Since your previous question revealed that $B=\omega_1+1$ with the usual $<$ of ordinals, and $b=\omega_1$ - I will use these notations instead as they are more common and familiar.

Some useful facts about ordinals:

  1. Every decreasing sequence of ordinals is finite.
  2. Every countable subset of $\omega_1$ is bounded.

This implies that the order topology on $\omega_1+1$ is compact, and it is not even first countable. That is, there is a point whose neighborhood basis is not countable - $\omega_1$.

The compactness follows from the argument that a covering by intervals you can write one of the intervals which covers $\omega_1$, then a lower interval meeting it, and continue. The lower point of each interval form a decreasing sequence of ordinals, which is finite. Therefore there is a finite sub-cover.

The limit of every sequence of countable ordinals is a countable ordinal. Furthermore, since every decreasing sequence of ordinals is finite, an infinite set of ordinals will have a strictly increase subset.

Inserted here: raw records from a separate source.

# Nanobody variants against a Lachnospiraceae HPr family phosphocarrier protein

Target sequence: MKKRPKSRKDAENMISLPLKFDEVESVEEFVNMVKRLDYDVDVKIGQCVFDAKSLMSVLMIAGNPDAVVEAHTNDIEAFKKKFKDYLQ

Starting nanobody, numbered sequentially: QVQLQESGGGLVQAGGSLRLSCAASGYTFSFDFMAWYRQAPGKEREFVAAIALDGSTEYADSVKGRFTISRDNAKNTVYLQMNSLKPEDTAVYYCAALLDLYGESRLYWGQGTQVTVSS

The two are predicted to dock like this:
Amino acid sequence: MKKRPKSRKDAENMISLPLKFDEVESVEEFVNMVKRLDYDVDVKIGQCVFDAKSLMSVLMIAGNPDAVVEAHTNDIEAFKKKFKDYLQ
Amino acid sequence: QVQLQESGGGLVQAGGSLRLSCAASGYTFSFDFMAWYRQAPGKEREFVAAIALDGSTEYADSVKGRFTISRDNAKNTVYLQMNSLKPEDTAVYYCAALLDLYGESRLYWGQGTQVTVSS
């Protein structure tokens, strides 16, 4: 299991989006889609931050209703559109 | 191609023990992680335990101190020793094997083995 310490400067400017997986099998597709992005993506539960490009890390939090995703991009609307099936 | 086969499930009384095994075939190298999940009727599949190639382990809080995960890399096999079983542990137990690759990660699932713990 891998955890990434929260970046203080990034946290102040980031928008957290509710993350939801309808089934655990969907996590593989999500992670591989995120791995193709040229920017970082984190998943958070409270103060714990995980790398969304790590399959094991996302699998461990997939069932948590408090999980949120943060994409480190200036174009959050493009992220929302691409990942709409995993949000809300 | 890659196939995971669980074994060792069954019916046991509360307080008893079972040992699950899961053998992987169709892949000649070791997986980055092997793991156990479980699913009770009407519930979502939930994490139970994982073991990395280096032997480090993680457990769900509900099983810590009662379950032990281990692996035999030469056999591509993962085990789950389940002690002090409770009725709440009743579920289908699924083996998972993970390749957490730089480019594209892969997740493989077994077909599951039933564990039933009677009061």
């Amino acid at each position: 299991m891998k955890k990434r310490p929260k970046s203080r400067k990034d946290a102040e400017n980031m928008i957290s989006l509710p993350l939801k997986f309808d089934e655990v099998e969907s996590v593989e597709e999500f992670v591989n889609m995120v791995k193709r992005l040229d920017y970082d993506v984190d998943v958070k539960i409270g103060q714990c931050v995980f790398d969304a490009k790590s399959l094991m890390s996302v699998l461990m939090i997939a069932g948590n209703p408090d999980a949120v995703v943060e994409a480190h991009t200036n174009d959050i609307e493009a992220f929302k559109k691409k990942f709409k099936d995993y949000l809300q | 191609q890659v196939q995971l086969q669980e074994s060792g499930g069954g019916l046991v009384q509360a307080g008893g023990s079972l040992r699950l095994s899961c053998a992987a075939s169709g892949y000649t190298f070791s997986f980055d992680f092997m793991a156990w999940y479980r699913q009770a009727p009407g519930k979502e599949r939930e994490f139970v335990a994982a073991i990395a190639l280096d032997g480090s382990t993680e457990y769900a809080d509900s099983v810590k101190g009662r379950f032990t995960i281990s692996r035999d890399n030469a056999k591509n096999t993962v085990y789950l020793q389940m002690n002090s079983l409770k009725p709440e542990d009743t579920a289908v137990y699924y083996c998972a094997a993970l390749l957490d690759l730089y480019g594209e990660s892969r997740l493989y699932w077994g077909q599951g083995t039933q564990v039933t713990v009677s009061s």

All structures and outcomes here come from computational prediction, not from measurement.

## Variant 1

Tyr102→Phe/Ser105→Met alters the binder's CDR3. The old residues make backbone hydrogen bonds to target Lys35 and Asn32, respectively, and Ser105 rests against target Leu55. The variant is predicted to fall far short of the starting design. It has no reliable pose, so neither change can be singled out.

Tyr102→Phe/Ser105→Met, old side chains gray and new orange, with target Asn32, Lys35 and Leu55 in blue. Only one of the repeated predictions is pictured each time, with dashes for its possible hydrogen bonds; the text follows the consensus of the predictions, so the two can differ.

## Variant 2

Therefore every increasing (countable) sequence of ordinals has a limit in $\omega_1+1$ (well, all the countable ordinals are in this space...). Therefore every sequence has a convergent subsequence.

Note that by the same argument if $\omega_1$ (which is not the limit of any non-constant sequence) is a member of a convergent sequence then it appears finitely many times.

Lastly, indeed the function that you have defined is not continuous, since as you said $\{\omega_1\}$ is not an isolated point, i.e. not an open set, this is because open sets are union of open intervals, and $\omega_1$ is a limit ordinal so every open interval would contain smaller ordinals (and in this case, uncountably many of them).

This space is a wonderful example for a compact space and not even first countable, as I remark in my answer here it can be made into an even more useful counterexample of notion of compactness, and countability axioms.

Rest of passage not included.